On issue of whether the Respondent should have pleaded the legal effect of the Notice of the Breach as a fact before it is tendered. The Supreme Court held that to plead the legal effect of the Notice of the Breach as a fact before it is tendered is a clear misconception of the modern rule on pleadings. The strict rigid old is terminology of pleading have since changed in line with new procedures. The pleader is not bound to state the legal result of a document pleaded or facts pleaded. Any attempt to so state legal effect will amount to argument in pleadings. Any legal consequence which the facts admit should be reserved for argument in brief. Appellant counsel Mr. Anaenugwu urged the Court to invoke Section 149 (d) of the Evidence Act, in view of the failure of the Plaintiff/Respondent to call Mr. Alade Akinsode or whoever effected service of Exhibit E to testify as to the mode of service. The Appellant in their Amended Statement of Defence on paragraph 4, pleaded a general traverse and in paragraph 5, tried to respond to paragraph 9 by pleading that based on the agreement between the Plaintiff and Defendant, they submitted a Building Plan. This response is not a denial of the existence of the Notice of Breach Exhibit E. The general traverse in paragraph 4 is equally not of value particularly when DW1 in evidence admitted Service of Notice of Intention after the denial in the pleading. The learned trial Judge rightly held that Exhibits E and G were served on the Appellant. This issue fails. The Court stated that there is no Ground of this Appeal complaining against the decision of the Court of Appeal.

The point made by the Appellant is that the Respondent had waived their right to forfeiture by demanding and collecting rent till 1995. His Lordship agreed with the decision of the Court below in agreeing with the High Court that even though the Respondent collected rent till 1991, there was a letter by the Respondent’s Counsel-Exhibit N written in 1992 clearly showing an intention to terminate the lease. The fact that a landlord collected rent on a property still in occupation or possession of the tenant after Notice to Quit has been issued cannot by any stretch of the law, equity or imagination amount to a waiver of the Notice to Quit even where the notice had expired and the tenant refused to yield possession in time. The Notice to Quit would subsist until it is formally rescinded by the landlord and/or when a fresh tenancy agreement is entered into.
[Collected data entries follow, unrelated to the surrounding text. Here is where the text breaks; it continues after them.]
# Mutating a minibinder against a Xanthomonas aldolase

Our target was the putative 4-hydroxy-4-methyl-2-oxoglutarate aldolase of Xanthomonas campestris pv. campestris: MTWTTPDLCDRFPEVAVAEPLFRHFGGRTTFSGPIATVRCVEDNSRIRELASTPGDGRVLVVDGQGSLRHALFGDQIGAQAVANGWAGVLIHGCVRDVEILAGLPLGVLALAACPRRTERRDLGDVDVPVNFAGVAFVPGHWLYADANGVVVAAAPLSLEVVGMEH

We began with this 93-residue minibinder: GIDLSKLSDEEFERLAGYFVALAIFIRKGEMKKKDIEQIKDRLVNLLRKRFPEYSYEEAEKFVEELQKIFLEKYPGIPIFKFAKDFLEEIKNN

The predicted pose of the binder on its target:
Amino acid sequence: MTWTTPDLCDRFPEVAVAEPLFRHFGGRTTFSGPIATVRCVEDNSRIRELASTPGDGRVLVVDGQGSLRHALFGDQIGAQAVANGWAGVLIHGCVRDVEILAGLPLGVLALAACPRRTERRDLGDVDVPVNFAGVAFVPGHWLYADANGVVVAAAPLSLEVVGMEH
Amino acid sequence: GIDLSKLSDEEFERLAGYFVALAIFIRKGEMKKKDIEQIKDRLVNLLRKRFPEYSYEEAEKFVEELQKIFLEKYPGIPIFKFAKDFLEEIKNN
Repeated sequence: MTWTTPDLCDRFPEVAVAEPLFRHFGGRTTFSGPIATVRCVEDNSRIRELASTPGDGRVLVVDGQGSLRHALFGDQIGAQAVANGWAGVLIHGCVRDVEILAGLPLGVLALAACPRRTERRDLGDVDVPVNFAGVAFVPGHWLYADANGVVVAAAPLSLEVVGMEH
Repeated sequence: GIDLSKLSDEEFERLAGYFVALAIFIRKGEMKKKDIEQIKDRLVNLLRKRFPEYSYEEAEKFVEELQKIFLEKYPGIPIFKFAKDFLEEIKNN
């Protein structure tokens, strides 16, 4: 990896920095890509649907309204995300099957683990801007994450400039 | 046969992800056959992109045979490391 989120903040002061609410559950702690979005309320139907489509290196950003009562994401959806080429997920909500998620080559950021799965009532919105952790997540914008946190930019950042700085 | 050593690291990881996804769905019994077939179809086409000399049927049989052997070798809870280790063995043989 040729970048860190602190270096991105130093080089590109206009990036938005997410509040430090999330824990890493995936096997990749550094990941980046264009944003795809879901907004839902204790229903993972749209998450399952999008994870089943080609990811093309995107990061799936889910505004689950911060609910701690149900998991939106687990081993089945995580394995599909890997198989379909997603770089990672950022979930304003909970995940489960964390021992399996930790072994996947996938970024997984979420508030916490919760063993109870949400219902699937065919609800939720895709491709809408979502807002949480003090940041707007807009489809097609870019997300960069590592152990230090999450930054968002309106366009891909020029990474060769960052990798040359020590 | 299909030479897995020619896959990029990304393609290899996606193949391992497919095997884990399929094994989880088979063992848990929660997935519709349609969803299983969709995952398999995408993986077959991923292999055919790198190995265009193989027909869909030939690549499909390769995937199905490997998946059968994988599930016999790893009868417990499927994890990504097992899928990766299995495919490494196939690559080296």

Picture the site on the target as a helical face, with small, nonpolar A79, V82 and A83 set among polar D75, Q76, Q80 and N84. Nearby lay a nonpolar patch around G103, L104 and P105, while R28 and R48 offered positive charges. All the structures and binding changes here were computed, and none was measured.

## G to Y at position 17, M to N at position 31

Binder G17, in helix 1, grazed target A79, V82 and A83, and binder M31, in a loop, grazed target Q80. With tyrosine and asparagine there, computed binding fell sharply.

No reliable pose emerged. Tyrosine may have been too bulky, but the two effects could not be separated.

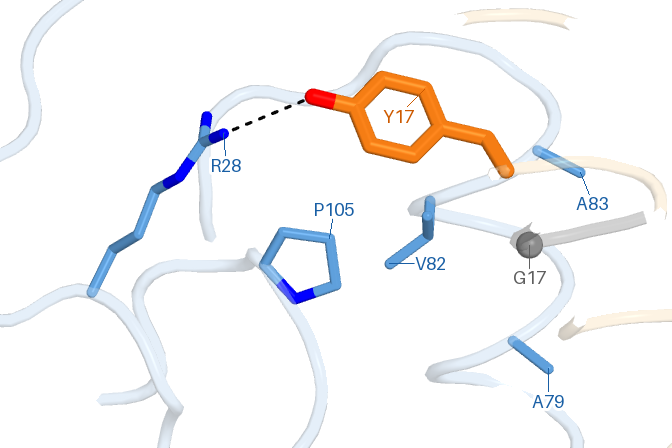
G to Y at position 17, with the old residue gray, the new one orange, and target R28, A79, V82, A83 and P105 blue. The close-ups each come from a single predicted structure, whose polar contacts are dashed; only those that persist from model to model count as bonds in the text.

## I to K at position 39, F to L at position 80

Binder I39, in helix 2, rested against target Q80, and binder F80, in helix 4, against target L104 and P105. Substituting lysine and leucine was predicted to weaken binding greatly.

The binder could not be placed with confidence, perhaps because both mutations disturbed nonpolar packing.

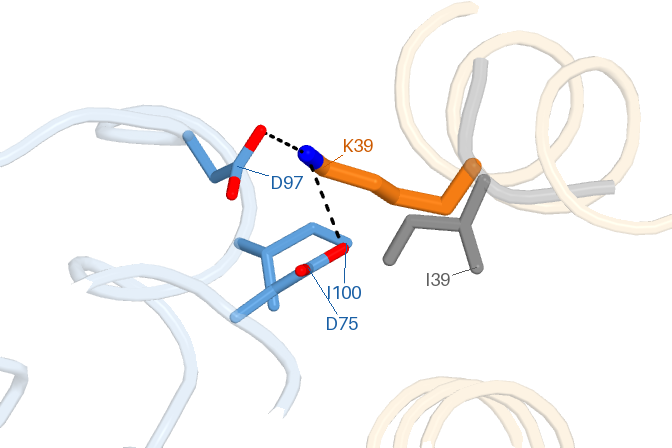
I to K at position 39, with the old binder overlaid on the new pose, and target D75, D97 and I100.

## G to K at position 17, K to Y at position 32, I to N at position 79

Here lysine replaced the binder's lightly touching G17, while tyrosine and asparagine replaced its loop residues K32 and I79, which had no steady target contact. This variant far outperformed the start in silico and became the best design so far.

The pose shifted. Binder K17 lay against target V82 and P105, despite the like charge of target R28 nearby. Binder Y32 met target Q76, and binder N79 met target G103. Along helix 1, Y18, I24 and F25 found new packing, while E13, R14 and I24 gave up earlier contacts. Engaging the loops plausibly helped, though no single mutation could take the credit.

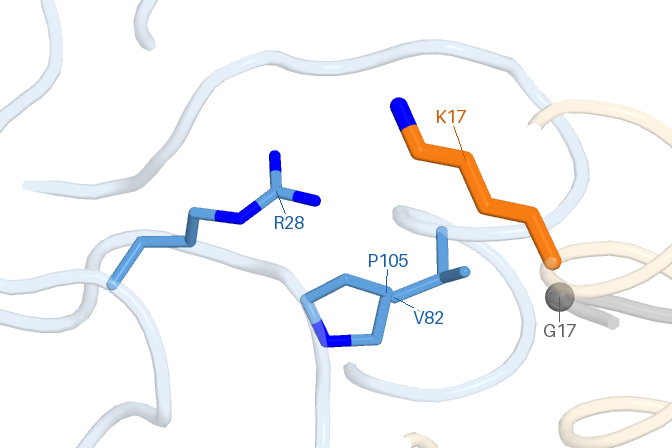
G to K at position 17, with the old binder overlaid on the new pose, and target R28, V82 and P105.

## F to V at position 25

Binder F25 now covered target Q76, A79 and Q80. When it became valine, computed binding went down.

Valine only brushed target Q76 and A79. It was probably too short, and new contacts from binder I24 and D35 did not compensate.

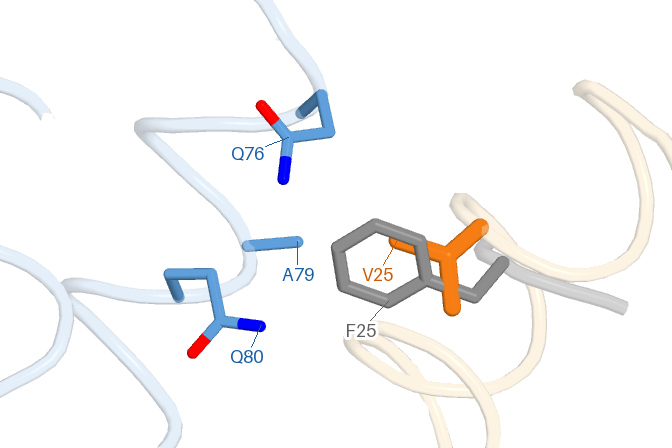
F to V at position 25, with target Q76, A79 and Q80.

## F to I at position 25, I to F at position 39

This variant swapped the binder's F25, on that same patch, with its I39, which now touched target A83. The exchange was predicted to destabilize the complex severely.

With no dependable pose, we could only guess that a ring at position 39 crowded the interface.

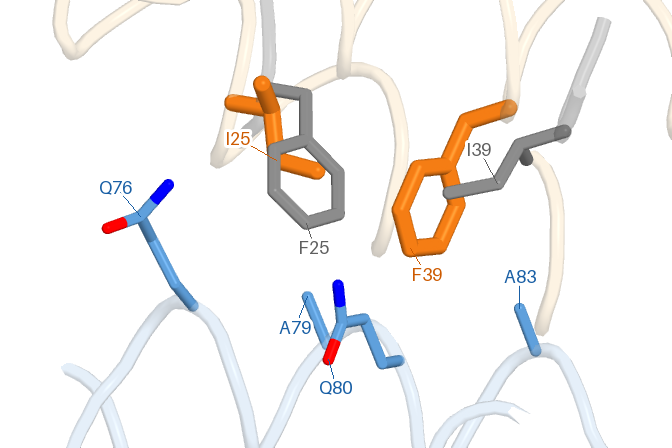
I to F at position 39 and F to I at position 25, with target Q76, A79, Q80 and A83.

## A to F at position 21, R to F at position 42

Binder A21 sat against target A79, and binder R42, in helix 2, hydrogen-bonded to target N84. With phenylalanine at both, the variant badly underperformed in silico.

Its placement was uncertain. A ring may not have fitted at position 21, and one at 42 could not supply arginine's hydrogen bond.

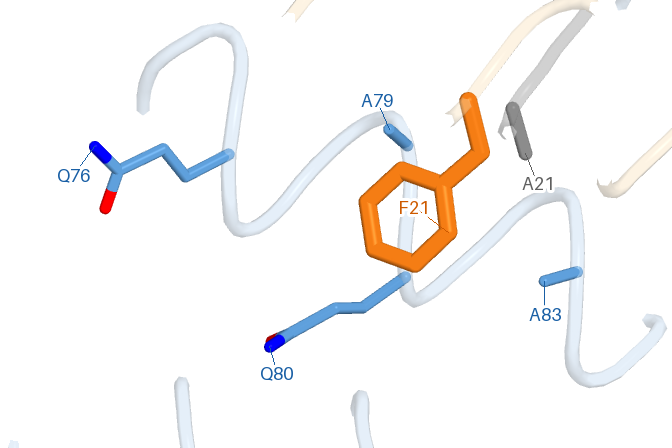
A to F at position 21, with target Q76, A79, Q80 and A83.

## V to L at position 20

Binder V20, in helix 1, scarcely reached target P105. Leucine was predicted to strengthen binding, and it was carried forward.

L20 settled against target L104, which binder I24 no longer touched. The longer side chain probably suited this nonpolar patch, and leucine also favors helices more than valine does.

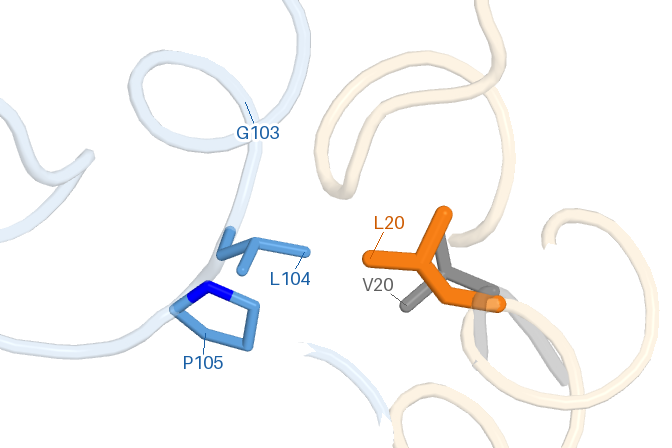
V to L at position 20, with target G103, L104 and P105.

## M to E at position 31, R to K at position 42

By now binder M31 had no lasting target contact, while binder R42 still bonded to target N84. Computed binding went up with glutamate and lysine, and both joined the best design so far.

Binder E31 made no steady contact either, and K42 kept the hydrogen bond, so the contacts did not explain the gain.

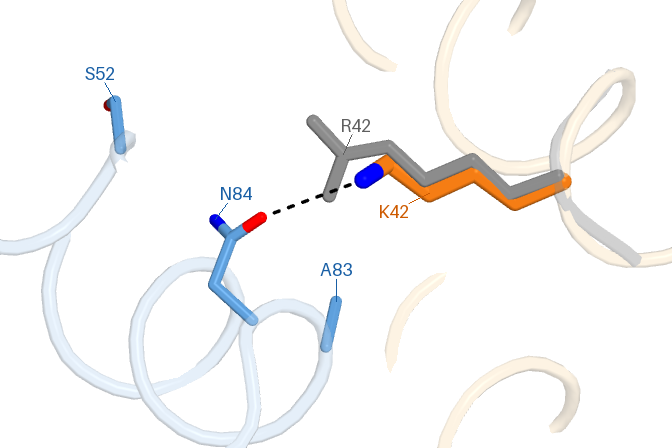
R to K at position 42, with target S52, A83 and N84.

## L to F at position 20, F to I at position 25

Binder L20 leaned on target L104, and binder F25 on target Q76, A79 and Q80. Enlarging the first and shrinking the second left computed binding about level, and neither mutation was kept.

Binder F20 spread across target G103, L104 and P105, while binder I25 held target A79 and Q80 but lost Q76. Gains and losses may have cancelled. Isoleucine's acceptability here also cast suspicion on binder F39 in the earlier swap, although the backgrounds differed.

His Lordship, Honourable Ogunwumiju, JSC, held that equity demands that wherever and whenever there is controversy on when or how a Notice of Forfeiture or Notice to Quit is disputed by the parties, or even where there is irregularity in giving of a Notice to Quit, the filing of an action by the landlord to regain possession of the property has to be sufficient to the tenant that he is required to yield up possession. Whatever form the periodic tenancy is, whether weekly, monthly,quarterly, yearly etc., immediately a writ is filed to regain possession, the irregularity of
the Notice if any, is cured. Time to give notice
should start to run from the date the writ is
served. The ruse of faulty notice used by
tenants to perpetuate possession in a house
or property which the landlord had slaved to
build and relies on for means of sustenance
cannot be sustained in any just society under
the guise of adherence to any technical rule.
The Court held further as follows:

“I am not saying here that statutory and
proper Notice to Quit should not be given.
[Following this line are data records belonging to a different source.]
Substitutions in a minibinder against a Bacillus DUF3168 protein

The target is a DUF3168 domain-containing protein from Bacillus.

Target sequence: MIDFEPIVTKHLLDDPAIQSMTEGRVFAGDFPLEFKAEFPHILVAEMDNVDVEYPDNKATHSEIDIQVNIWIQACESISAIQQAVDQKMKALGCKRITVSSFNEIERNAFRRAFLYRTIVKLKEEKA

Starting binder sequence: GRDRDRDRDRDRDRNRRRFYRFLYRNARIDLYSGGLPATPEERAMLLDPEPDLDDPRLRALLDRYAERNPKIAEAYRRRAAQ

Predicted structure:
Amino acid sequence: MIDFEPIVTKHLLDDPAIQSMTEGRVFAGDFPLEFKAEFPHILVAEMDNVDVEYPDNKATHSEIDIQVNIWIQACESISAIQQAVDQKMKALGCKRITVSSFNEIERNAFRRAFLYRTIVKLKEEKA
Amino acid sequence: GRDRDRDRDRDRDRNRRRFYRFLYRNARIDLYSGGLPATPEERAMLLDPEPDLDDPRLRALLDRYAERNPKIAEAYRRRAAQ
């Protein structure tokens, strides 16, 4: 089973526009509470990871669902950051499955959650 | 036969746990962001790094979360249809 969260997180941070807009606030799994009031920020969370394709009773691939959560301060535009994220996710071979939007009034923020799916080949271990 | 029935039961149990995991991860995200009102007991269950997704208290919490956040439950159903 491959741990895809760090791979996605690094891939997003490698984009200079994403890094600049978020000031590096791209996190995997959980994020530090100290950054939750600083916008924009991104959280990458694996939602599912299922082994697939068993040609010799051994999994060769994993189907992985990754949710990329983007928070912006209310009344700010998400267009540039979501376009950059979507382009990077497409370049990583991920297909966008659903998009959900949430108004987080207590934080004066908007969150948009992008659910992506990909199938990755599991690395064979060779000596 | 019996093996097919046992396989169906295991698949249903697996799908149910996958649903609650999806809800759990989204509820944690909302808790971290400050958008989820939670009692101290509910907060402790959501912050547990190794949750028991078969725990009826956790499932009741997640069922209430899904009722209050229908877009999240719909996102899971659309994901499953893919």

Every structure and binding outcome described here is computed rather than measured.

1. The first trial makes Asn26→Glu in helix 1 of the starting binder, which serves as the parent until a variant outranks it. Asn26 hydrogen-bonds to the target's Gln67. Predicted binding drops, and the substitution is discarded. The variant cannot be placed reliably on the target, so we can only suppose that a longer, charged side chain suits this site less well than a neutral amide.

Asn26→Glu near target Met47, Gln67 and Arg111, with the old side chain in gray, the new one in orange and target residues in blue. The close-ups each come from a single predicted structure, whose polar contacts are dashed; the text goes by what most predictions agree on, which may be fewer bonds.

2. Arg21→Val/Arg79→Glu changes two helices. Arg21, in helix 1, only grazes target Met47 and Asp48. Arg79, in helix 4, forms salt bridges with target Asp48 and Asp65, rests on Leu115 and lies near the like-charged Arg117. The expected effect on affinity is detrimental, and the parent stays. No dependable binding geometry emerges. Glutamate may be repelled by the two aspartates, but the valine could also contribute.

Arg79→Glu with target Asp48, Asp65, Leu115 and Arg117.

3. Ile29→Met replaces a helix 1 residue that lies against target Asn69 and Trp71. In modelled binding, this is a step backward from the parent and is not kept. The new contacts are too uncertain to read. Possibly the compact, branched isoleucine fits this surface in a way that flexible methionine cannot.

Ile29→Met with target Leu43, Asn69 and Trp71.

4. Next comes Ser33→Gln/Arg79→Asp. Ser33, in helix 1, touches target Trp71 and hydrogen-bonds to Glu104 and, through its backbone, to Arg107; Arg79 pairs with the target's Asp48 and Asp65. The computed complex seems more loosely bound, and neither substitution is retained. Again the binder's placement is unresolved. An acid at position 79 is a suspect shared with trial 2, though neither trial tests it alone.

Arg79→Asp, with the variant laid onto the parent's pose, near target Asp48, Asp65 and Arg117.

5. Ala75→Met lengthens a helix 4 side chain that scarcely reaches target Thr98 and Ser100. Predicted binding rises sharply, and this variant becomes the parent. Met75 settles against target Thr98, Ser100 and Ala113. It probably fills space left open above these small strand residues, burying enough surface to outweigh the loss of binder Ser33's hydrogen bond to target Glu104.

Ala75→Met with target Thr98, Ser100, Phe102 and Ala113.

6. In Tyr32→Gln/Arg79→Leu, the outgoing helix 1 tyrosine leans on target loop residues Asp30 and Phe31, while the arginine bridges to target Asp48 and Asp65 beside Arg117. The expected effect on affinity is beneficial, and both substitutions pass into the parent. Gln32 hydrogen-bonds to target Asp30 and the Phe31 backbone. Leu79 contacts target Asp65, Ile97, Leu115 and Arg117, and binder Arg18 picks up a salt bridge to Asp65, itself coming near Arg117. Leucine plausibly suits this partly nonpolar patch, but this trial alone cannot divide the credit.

Whatever form the periodic tenancy is,
whether weekly, monthly, quarterly, yearly
etc., immediately a writ is filed to regain
possession, the irregularity of the Notice if
any, is cured. Time to give notice should start
to run from the date the writ is served. If for
example, a yearly tenant, six months after the
writ is served and so on. All the dance drama
around the issue of the irregularity of the
notice ends. The Court would only be required to settle other issues if any, between the parties. This appeal has absolutely no merit and it is hereby dismissed.